Pull each line holding the word "with" from the data.

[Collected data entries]
::::
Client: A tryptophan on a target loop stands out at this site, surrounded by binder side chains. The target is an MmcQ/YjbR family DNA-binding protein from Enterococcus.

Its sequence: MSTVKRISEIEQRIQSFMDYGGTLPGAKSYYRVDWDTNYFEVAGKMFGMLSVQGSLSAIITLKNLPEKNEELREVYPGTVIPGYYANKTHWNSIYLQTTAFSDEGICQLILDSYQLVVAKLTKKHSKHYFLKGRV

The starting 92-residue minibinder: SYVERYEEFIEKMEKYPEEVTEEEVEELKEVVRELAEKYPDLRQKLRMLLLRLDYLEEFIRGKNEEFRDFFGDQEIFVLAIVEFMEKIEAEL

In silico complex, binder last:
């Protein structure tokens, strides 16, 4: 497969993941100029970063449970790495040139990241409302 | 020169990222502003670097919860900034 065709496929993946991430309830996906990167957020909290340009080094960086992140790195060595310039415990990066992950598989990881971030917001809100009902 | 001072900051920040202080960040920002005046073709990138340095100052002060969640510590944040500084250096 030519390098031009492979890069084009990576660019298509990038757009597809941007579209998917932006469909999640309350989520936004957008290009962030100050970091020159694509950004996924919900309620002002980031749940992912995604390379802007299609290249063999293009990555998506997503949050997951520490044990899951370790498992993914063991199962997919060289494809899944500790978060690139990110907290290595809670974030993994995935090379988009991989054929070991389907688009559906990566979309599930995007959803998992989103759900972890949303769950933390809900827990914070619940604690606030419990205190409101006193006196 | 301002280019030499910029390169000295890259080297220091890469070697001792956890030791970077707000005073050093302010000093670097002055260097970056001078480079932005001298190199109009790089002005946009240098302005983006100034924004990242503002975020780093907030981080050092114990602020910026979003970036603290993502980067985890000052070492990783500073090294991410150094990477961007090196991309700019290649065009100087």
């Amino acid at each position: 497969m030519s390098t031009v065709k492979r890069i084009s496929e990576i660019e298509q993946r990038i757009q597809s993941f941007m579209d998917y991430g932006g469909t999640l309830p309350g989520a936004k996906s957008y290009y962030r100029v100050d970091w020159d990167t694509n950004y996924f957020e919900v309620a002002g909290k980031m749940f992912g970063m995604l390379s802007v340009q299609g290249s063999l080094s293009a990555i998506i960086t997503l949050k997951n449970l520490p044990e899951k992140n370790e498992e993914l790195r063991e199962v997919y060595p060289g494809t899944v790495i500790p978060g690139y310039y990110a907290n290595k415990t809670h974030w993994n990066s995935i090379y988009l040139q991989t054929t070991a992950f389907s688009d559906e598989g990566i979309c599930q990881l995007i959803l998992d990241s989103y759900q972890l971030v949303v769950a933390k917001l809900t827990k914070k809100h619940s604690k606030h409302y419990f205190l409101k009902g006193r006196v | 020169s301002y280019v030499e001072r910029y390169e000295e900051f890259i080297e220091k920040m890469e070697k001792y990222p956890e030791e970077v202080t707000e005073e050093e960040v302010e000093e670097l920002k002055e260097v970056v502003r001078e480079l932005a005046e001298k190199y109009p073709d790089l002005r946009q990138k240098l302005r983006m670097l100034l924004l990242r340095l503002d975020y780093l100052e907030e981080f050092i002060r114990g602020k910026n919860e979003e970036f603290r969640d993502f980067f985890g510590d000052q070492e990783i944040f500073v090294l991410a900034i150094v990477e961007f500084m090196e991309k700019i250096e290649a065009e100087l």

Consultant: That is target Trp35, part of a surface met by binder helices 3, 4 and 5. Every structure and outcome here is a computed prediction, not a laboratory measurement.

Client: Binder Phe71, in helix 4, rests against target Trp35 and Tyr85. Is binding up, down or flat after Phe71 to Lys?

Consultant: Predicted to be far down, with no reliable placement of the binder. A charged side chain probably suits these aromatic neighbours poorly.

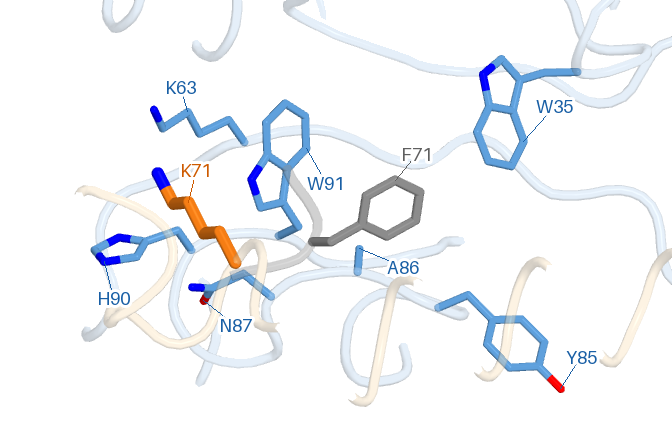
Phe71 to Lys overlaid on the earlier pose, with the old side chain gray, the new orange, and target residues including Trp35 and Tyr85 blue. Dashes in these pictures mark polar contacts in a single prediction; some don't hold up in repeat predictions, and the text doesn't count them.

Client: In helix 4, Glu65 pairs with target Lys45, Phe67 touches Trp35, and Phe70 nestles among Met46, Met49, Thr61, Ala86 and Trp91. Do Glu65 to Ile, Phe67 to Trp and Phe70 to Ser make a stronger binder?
::::
● **Result for this exercise**:
Consultant: Predicted to be far down, with no reliable placement of the binder. A charged side chain probably suits these aromatic neighbours poorly.
Phe71 to Lys overlaid on the earlier pose, with the old side chain gray, the new orange, and target residues including Trp35 and Tyr85 blue. Dashes in these pictures mark polar contacts in a single prediction; some don't hold up in repeat predictions, and the text doesn't count them.
Client: In helix 4, Glu65 pairs with target Lys45, Phe67 touches Trp35, and Phe70 nestles among Met46, Met49, Thr61, Ala86 and Trp91. Do Glu65 to Ile, Phe67 to Trp and Phe70 to Ser make a stronger binder?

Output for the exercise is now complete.